→ **About this exercise**:
Copy all lines containing the string "iron" from the records below.

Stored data
----------------
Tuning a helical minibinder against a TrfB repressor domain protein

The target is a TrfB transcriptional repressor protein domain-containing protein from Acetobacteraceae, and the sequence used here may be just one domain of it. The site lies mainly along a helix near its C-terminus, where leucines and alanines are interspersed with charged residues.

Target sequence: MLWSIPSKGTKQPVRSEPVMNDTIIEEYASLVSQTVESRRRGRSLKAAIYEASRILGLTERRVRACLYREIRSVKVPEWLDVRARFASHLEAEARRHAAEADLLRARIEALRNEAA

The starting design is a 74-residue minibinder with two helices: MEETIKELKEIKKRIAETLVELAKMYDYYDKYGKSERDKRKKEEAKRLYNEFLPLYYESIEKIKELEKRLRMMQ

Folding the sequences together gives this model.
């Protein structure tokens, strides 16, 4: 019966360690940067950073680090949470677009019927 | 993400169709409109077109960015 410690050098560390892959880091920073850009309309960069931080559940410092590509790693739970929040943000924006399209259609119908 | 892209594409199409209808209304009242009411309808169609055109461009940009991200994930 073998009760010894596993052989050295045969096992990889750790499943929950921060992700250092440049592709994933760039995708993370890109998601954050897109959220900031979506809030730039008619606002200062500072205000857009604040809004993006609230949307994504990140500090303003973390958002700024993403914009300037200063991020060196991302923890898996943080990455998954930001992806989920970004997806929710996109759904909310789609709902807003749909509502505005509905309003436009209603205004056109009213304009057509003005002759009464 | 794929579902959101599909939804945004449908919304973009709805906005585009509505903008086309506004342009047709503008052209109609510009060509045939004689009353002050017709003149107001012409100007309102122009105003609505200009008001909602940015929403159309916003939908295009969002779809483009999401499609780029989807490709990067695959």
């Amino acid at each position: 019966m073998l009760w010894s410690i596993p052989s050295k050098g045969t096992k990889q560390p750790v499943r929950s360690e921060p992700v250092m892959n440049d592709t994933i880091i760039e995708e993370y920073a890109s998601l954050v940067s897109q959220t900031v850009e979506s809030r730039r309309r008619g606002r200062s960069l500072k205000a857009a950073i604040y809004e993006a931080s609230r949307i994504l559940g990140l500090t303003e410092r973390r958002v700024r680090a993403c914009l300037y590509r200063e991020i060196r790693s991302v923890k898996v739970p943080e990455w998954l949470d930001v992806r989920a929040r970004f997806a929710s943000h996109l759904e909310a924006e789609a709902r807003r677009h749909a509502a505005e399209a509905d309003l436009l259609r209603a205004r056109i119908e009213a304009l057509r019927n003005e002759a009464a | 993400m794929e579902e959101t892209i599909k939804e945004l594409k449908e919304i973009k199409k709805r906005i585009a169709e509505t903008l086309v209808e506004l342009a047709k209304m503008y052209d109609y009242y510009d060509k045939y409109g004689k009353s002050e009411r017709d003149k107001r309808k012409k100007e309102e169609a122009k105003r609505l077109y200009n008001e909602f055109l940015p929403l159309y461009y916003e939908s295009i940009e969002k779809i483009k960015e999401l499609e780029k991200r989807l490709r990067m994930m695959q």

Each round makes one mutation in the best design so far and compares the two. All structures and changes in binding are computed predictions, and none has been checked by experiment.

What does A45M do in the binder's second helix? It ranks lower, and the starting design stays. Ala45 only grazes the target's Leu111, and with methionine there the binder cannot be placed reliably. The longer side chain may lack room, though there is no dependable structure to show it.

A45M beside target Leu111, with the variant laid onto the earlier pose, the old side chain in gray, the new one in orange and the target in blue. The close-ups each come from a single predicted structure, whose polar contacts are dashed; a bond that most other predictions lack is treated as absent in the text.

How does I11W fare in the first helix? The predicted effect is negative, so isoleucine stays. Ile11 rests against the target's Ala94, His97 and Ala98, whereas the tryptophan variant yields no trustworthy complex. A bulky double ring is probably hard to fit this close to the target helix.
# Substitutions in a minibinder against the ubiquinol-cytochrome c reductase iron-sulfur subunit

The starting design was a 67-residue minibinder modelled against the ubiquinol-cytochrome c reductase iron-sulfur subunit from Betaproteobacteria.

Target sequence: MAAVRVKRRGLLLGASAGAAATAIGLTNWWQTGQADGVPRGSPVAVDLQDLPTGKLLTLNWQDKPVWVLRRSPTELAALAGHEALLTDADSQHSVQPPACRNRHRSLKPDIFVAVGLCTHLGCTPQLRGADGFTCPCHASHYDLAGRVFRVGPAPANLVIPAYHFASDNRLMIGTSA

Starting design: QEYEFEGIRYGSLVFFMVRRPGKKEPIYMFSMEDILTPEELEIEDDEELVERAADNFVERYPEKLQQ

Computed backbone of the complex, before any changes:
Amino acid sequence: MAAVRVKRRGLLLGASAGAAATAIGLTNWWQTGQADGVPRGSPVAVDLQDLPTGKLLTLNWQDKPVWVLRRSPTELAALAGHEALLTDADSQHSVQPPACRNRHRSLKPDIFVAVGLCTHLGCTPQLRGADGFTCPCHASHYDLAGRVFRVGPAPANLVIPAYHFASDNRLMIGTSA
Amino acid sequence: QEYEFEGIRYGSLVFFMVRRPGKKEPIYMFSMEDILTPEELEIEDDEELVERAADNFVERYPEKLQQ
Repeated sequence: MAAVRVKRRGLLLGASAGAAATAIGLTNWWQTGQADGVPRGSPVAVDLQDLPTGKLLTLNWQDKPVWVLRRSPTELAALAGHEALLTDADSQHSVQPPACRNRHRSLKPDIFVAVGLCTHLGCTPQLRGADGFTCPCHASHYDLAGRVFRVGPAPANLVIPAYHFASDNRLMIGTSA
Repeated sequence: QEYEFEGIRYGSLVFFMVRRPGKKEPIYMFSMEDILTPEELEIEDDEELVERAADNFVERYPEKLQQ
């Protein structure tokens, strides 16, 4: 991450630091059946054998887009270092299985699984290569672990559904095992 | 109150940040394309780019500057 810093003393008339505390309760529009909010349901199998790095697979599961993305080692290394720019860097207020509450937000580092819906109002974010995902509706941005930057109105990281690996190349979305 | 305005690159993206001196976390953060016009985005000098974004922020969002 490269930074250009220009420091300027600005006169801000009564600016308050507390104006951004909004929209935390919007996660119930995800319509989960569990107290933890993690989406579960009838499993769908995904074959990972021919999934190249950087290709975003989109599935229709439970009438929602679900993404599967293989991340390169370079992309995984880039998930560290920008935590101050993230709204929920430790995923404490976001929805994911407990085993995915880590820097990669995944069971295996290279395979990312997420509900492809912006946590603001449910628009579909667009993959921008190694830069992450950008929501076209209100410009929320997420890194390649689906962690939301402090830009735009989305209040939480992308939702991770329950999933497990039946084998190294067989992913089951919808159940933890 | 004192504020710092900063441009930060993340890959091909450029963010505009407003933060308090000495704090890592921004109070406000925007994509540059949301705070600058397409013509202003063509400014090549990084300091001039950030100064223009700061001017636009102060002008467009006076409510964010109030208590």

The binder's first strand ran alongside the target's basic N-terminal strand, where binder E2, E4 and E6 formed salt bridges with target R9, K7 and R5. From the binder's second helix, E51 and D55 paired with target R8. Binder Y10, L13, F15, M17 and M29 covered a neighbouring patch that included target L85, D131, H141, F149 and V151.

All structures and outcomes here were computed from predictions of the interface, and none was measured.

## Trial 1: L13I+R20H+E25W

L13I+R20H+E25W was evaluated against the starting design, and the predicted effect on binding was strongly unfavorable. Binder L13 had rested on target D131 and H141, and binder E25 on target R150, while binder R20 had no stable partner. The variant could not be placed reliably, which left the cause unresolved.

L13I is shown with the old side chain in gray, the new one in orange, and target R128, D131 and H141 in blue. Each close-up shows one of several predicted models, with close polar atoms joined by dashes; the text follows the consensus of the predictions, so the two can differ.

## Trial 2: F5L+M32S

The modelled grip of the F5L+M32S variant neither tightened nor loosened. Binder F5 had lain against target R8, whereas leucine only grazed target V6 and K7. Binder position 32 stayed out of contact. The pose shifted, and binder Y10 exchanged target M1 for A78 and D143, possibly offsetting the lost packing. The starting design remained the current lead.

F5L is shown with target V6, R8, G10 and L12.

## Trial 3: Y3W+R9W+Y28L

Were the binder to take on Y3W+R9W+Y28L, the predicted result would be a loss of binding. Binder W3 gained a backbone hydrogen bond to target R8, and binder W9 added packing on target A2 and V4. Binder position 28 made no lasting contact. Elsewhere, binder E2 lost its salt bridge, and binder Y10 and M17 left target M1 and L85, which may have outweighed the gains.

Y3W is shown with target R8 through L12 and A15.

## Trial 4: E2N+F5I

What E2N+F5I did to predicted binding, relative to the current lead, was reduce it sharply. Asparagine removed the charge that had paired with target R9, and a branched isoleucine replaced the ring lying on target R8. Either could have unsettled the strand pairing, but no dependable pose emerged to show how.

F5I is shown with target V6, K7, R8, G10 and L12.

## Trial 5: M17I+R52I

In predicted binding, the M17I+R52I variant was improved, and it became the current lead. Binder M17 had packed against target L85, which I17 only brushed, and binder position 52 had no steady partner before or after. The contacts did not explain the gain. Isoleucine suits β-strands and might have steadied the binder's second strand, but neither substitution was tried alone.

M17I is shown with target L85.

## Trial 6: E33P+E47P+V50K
----------------
→ **Worked solution**:
# Substitutions in a minibinder against the ubiquinol-cytochrome c reductase iron-sulfur subunit
The starting design was a 67-residue minibinder modelled against the ubiquinol-cytochrome c reductase iron-sulfur subunit from Betaproteobacteria.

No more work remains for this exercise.